What wasn’t discussed, however, was the historical connection between this twenty-first century violence against Black Americans, and the 400-year historical realities of living in cultures built on White supremacist frameworks that were created in the nineteenth and twentieth centuries. In Canada, the focus on violence against Black people similarly ignored White supremacist frameworks and structures, and rendered invisible centuries-long experiences of Black Canadians as trailblazers, leaders, community-builders, and thinkers.
By celebrating Black people’s accomplishments while ignoring the systemic realities we have lived (and continue to live) through, Black Excellence became the veil that shielded people from seeing how our systems and institutions are still rooted in White supremacist notions of “success”. In many cases, Black “success” has been measured up against the alternative — Black death. So either we are “excellent” (achieving goals that affirm normative modes of behaviour) or we die — symbolically, spiritually, or physically. In this dualistic logic, a myriad of Black experiences cannot exist.
In many ways, the Canadian documentary content of the last few years has sought to present a counternarrative to the Black-death-as-Black-life messaging of the 2010s. Yes, we have (and do) exist in a world of anti-Black racism (ABR) which requires attention, but the notion that ABR is Black history is deeply problematic and increasingly, offensive. As this media content has shown, we are inventors, innovators, strong, resilient, and an extremely multi-talented people.
How many people know about the life of Howard Douglas McCurdy (1932 – 2018)? Born in London, Ontario to a family who were descendants of African Americans who migrated there in the nineteenth century, in 1959, he joined the Biology Department at Assumption College (now the University of Windsor). McCurdy is the first Black person to hold a tenure-track position in a Canadian university. This first is significant because it asks us to reflect on the question — how many Black faculty are tenured today? How (if at all) has Canadian university faculty demographics changed since the 1970s?
Black Excellence, then, was a necessary response ten years ago, but it is time to think beyond it. Especially given how co-opted the concept has become within our universities. It functions as a way to reframe the narrative, celebrate the lives of Black people, and redefine what it means to be Black. But at the same time, the stories that would help young Black people realize that they are not alone, that their lives matter — whether they are in an advanced university program or work at a gas station —often do not form part of the Black Excellence rhetoric and celebrations.

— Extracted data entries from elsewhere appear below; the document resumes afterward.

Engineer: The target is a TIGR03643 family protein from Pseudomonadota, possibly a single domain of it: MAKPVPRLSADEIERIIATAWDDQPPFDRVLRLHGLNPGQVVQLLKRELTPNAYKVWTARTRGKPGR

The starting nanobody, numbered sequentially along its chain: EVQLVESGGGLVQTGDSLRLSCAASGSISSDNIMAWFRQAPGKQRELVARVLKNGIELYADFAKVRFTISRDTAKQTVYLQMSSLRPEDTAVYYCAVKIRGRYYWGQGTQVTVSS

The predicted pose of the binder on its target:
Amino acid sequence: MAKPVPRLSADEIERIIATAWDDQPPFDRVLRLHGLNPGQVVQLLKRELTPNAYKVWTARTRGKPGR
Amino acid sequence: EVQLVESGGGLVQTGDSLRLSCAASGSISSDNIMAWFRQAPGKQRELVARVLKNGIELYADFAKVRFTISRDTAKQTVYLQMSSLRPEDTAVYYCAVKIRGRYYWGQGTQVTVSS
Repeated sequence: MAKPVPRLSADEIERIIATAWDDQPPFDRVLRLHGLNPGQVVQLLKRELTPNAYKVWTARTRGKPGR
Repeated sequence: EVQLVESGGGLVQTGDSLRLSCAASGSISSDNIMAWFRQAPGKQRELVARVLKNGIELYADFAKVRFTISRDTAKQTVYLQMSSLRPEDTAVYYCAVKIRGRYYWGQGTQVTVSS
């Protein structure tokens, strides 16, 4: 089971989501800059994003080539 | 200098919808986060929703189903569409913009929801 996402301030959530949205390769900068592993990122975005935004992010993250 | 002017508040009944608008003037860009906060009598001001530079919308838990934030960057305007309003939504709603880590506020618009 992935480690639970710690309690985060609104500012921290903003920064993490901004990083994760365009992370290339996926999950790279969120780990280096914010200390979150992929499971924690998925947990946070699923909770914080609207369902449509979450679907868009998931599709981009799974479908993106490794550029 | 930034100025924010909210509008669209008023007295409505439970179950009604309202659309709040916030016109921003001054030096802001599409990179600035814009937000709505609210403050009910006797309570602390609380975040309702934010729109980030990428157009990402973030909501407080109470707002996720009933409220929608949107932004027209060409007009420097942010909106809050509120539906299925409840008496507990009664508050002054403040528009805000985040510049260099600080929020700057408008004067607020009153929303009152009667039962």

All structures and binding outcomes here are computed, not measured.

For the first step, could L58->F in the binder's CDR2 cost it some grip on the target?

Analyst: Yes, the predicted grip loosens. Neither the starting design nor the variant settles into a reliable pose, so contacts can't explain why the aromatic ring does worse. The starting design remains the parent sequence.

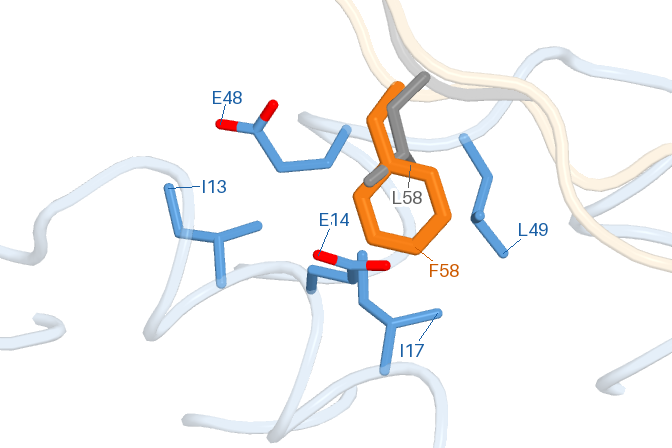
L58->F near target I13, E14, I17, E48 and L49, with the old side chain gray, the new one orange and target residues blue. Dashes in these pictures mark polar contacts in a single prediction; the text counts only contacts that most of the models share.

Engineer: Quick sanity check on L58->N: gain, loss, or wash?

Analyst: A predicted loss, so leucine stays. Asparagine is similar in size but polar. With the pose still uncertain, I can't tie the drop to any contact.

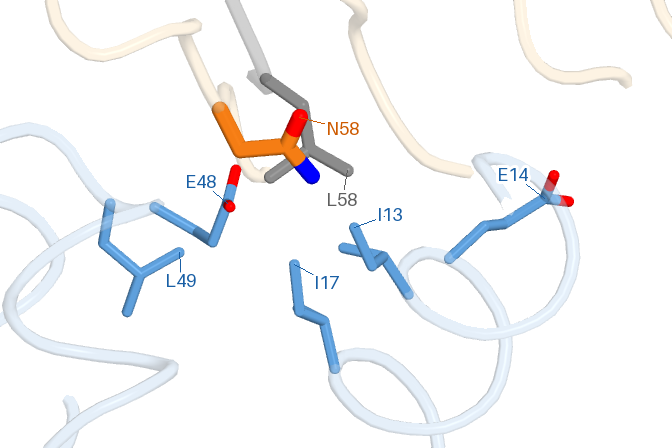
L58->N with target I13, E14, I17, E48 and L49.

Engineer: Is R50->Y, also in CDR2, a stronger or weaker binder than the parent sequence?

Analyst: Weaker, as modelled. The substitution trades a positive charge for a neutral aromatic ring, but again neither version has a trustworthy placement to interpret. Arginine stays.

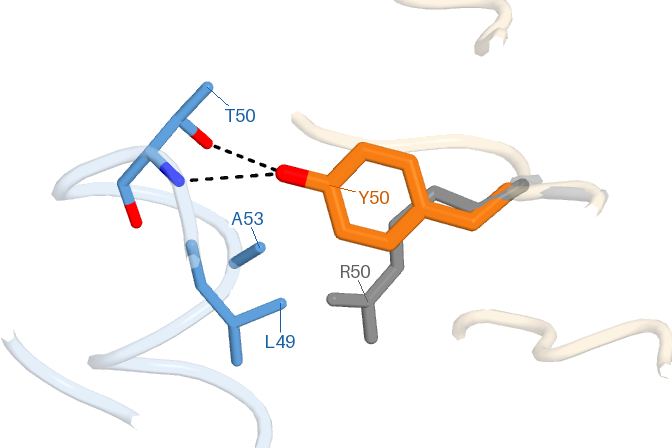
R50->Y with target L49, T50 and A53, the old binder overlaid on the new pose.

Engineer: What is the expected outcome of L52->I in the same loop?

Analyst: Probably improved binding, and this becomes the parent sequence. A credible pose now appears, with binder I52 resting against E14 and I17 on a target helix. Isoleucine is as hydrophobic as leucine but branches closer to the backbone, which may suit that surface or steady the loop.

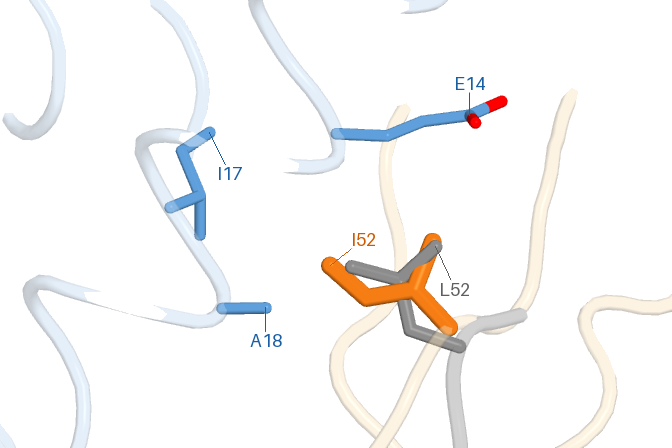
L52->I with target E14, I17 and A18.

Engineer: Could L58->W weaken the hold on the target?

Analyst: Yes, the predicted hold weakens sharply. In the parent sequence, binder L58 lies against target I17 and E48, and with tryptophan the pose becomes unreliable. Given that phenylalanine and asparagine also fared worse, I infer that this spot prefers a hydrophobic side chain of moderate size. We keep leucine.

There are so many people who have influenced my work, and in their time were not examples of Black Excellence but were Black Agitators, challenging structures and laws from the inside and outside. These folks were not trying to be excellent, they sought to free Black people from systems and structures of oppression.

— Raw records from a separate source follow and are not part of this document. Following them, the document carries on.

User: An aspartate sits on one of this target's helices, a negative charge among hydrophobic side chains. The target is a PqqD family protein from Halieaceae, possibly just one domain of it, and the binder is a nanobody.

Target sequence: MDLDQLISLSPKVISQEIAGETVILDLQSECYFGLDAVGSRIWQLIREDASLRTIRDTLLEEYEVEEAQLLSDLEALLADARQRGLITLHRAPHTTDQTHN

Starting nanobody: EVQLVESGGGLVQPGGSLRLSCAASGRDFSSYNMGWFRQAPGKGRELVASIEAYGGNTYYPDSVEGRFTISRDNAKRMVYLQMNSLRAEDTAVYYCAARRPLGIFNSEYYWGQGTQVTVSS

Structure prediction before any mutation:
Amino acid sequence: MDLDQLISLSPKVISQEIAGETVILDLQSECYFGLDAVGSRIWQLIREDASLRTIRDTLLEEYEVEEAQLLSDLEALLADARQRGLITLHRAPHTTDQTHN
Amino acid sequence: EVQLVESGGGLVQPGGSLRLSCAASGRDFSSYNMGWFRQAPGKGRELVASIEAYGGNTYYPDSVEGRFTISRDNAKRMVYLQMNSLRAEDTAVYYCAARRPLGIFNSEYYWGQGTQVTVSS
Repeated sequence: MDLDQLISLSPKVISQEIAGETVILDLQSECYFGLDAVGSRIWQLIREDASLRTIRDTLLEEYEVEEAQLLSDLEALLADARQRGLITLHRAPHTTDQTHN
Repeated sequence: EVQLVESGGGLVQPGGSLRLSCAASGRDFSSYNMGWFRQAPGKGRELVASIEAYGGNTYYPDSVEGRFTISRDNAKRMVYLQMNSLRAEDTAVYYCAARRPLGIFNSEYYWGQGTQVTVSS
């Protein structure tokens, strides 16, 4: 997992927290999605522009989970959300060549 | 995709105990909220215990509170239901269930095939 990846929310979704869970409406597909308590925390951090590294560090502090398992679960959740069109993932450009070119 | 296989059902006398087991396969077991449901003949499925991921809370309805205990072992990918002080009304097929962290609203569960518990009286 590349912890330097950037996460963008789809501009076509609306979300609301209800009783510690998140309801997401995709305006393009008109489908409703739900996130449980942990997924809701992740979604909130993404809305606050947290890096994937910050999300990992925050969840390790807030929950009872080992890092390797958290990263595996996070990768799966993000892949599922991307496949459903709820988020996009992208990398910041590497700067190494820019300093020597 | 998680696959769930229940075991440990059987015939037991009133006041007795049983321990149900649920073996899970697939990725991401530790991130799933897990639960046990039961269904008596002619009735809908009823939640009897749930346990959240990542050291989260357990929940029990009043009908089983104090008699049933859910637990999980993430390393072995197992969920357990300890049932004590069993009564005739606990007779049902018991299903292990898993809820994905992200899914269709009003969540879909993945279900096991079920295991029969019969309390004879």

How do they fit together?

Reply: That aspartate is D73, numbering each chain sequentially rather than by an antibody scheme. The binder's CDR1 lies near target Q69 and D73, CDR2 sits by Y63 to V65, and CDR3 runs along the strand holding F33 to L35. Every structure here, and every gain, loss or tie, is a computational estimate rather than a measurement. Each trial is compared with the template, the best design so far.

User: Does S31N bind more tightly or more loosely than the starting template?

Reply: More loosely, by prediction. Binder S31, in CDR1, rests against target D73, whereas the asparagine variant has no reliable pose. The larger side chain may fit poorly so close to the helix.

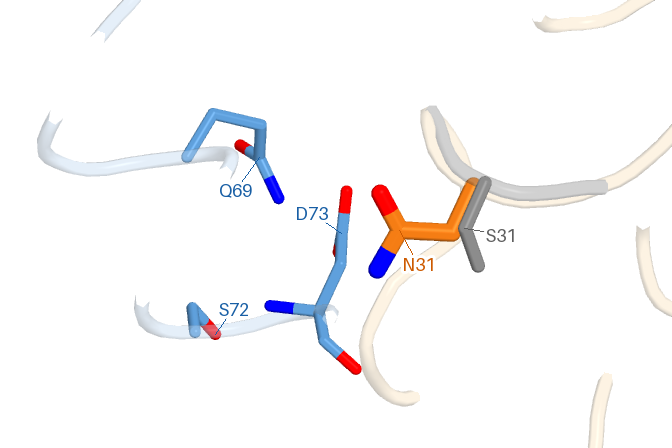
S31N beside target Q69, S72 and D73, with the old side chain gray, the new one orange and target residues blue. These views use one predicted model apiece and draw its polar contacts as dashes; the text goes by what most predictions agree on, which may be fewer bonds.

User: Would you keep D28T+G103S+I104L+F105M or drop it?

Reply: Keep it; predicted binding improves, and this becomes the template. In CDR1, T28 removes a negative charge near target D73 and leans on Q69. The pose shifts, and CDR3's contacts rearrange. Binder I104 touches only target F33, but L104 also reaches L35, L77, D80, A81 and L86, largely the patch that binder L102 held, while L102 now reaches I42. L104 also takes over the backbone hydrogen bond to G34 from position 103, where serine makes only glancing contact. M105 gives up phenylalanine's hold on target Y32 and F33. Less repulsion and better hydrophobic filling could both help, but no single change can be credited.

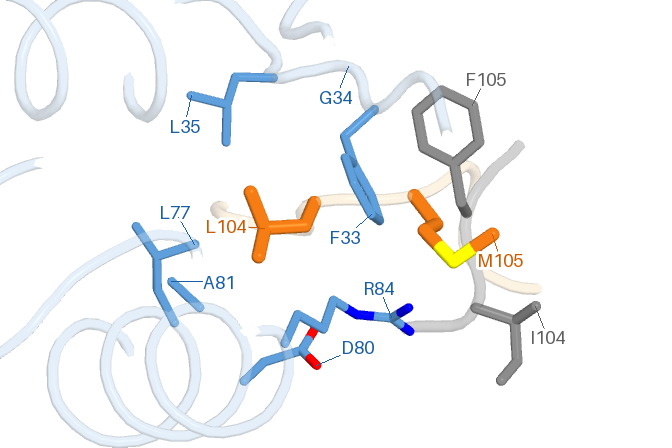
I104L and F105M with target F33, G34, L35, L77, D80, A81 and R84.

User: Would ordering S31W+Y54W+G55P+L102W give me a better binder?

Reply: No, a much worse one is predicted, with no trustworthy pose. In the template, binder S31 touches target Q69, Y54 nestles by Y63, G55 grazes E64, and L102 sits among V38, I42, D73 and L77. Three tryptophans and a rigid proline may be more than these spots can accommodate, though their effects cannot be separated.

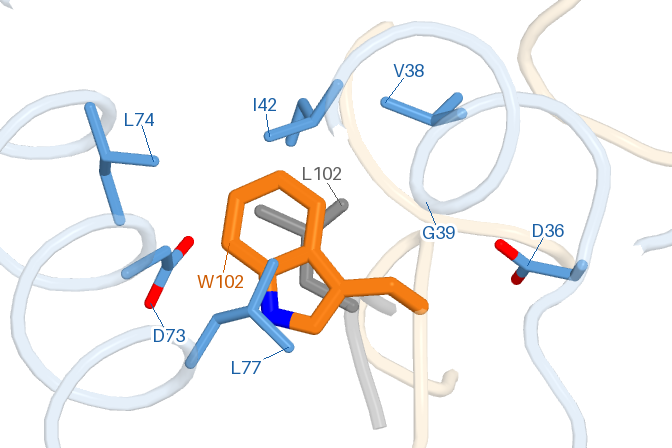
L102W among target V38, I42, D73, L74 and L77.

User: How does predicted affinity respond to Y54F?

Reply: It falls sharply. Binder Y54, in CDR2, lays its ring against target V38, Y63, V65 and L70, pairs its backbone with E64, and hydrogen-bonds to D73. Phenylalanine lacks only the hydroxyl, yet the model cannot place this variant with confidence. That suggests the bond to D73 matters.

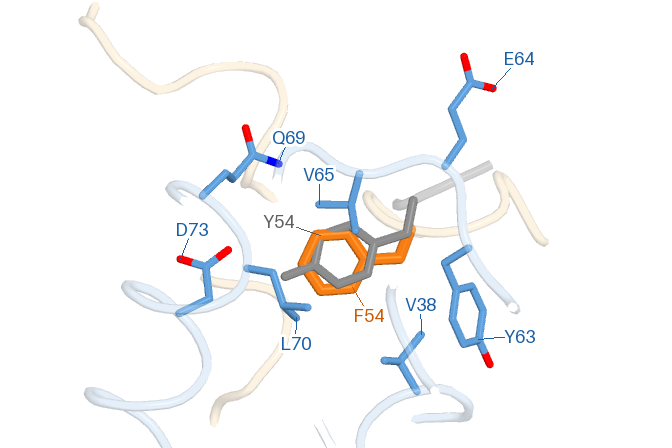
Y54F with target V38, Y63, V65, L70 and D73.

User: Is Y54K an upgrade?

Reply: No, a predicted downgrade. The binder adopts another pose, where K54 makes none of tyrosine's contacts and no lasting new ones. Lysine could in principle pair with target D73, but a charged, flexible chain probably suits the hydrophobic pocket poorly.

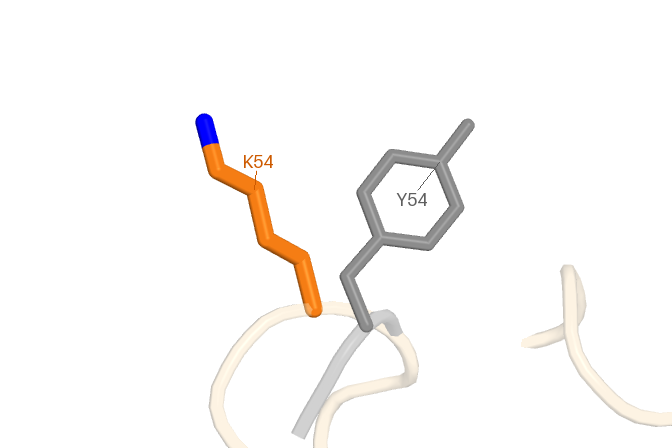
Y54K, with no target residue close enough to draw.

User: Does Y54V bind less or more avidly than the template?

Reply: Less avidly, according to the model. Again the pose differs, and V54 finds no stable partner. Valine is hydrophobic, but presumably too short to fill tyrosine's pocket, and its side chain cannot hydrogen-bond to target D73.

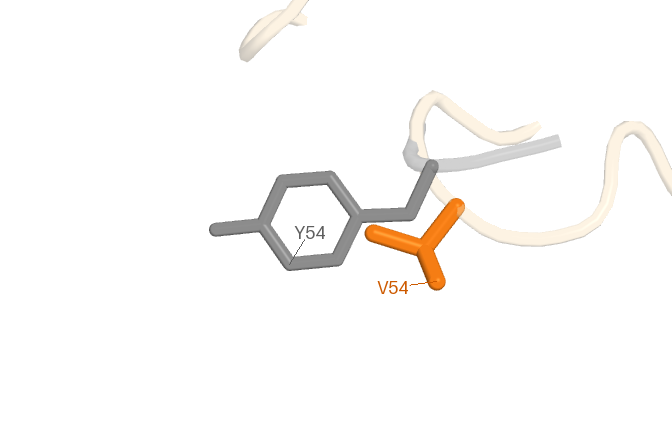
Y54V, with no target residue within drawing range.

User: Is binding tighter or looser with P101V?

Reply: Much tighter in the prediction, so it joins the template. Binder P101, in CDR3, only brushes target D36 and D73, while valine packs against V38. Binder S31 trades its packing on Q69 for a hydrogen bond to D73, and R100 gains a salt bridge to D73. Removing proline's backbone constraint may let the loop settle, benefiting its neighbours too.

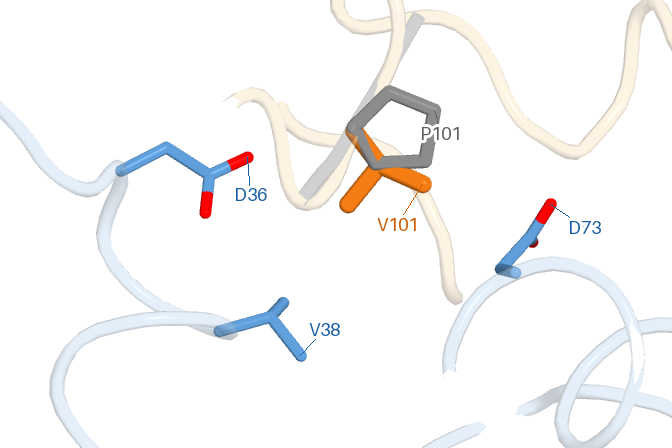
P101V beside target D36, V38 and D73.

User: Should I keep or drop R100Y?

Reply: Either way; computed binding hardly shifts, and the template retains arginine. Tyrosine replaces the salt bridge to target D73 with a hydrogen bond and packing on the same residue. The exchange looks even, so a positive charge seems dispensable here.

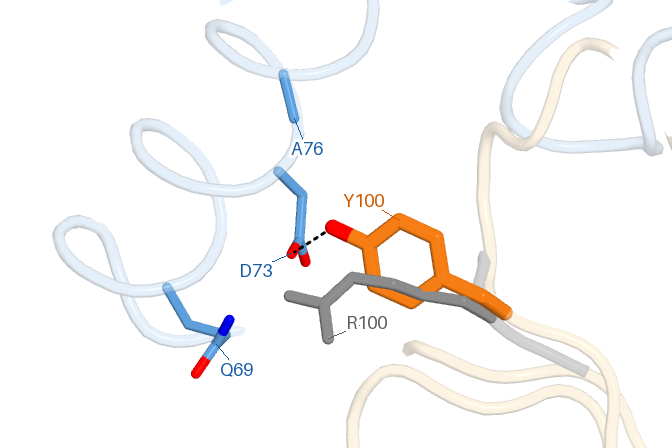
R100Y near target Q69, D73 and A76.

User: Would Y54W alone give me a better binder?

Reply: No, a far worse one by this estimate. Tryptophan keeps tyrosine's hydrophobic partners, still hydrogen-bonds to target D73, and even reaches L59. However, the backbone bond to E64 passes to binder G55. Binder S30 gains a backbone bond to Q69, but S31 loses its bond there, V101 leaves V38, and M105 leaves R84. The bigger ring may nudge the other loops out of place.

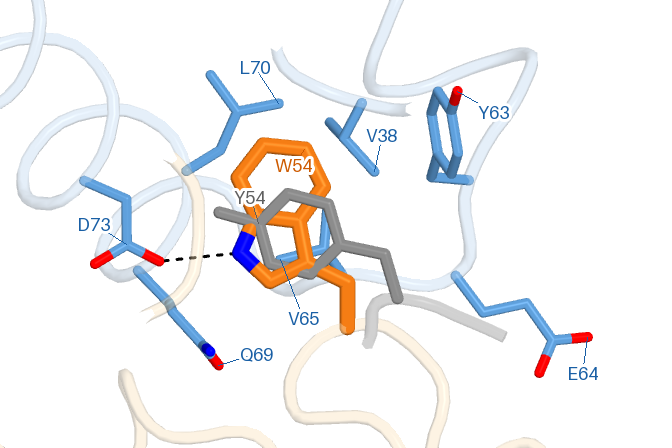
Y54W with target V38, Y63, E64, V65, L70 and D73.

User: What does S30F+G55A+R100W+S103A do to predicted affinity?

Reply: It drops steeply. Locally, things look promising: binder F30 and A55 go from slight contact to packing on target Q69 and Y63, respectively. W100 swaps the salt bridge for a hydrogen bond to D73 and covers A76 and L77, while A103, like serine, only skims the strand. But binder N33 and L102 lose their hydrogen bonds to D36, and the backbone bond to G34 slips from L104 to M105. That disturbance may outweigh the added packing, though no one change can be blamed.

I study Black people because I’m invested in giving voice to people who look like me. Black Excellence has nothing to do with it. With each article, book, post, I aim to be in community with Black people, regardless of their grade point average, where they live, how they dress, and most importantly, how they identify. It’s time to think beyond Black Excellence and the exaltation of individuals to how we can create the sociocultural conditions that will foster Black community — widely defined. We need a vision for collective progress, not an exceptional 10 per cent.